When a line contains the string "lead", it counts once; give the total of such lines in the entries below and nothing else.

Start of Block

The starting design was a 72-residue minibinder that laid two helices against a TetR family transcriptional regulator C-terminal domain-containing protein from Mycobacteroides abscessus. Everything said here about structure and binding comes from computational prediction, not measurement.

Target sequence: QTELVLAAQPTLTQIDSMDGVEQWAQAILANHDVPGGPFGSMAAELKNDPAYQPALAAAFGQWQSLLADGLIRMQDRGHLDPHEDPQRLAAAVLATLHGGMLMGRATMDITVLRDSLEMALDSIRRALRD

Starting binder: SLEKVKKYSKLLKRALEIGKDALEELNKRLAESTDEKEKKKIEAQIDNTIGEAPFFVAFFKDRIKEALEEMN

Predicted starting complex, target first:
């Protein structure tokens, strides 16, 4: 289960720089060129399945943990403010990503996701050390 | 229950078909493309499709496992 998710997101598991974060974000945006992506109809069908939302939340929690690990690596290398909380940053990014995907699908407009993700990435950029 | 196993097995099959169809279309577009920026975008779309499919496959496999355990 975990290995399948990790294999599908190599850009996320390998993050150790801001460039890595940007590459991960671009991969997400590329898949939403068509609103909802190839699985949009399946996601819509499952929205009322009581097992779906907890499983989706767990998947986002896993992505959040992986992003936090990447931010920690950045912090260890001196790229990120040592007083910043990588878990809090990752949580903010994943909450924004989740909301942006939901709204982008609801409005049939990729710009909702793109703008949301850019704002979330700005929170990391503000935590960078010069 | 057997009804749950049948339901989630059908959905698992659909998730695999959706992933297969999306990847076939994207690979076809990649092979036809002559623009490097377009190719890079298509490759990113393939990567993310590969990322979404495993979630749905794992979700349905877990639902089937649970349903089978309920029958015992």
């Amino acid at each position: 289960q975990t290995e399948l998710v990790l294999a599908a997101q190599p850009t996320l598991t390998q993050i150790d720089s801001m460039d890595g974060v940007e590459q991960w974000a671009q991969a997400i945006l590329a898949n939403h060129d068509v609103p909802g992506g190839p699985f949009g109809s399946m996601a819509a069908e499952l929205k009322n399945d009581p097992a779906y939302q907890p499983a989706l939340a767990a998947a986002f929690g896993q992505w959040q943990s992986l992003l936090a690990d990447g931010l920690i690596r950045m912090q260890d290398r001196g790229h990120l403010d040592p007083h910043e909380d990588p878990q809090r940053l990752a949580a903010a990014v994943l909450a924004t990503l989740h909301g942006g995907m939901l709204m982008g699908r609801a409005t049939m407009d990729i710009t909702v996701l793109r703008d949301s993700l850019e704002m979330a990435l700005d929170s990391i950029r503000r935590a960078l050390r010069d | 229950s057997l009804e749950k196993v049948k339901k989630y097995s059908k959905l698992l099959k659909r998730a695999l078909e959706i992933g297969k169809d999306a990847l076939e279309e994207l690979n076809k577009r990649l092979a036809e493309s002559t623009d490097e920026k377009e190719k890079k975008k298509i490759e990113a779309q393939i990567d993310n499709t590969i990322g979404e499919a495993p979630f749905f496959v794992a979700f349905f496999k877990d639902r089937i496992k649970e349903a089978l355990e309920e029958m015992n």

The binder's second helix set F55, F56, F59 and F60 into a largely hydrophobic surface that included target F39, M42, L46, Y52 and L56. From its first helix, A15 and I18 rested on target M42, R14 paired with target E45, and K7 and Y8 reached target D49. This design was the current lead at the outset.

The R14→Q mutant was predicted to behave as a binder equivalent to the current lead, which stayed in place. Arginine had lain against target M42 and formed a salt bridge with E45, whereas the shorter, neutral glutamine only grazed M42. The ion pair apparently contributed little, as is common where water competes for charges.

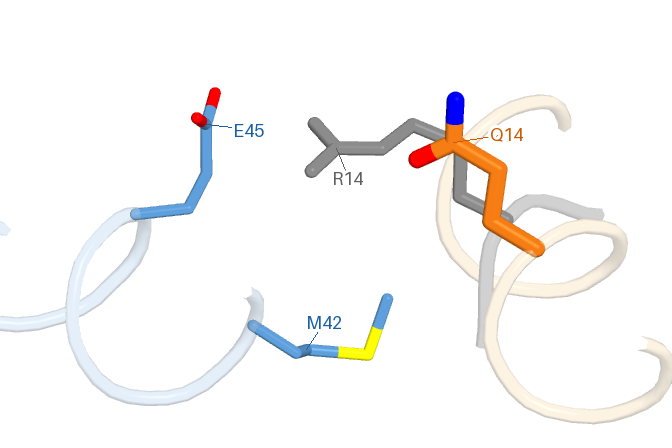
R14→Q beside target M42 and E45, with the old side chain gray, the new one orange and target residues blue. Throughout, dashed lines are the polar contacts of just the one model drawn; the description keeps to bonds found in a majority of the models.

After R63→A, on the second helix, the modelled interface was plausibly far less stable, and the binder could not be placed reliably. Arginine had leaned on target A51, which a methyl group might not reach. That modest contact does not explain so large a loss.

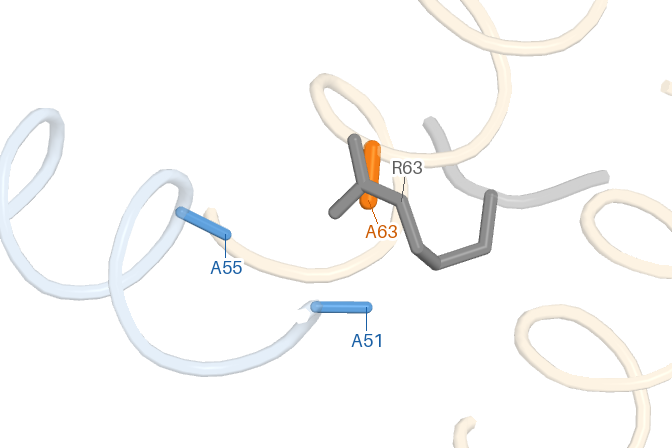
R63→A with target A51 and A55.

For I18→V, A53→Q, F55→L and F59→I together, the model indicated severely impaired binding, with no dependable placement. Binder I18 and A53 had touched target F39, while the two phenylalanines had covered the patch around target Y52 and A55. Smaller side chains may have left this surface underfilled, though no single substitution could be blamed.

End of Block

▶ **Task solution**
2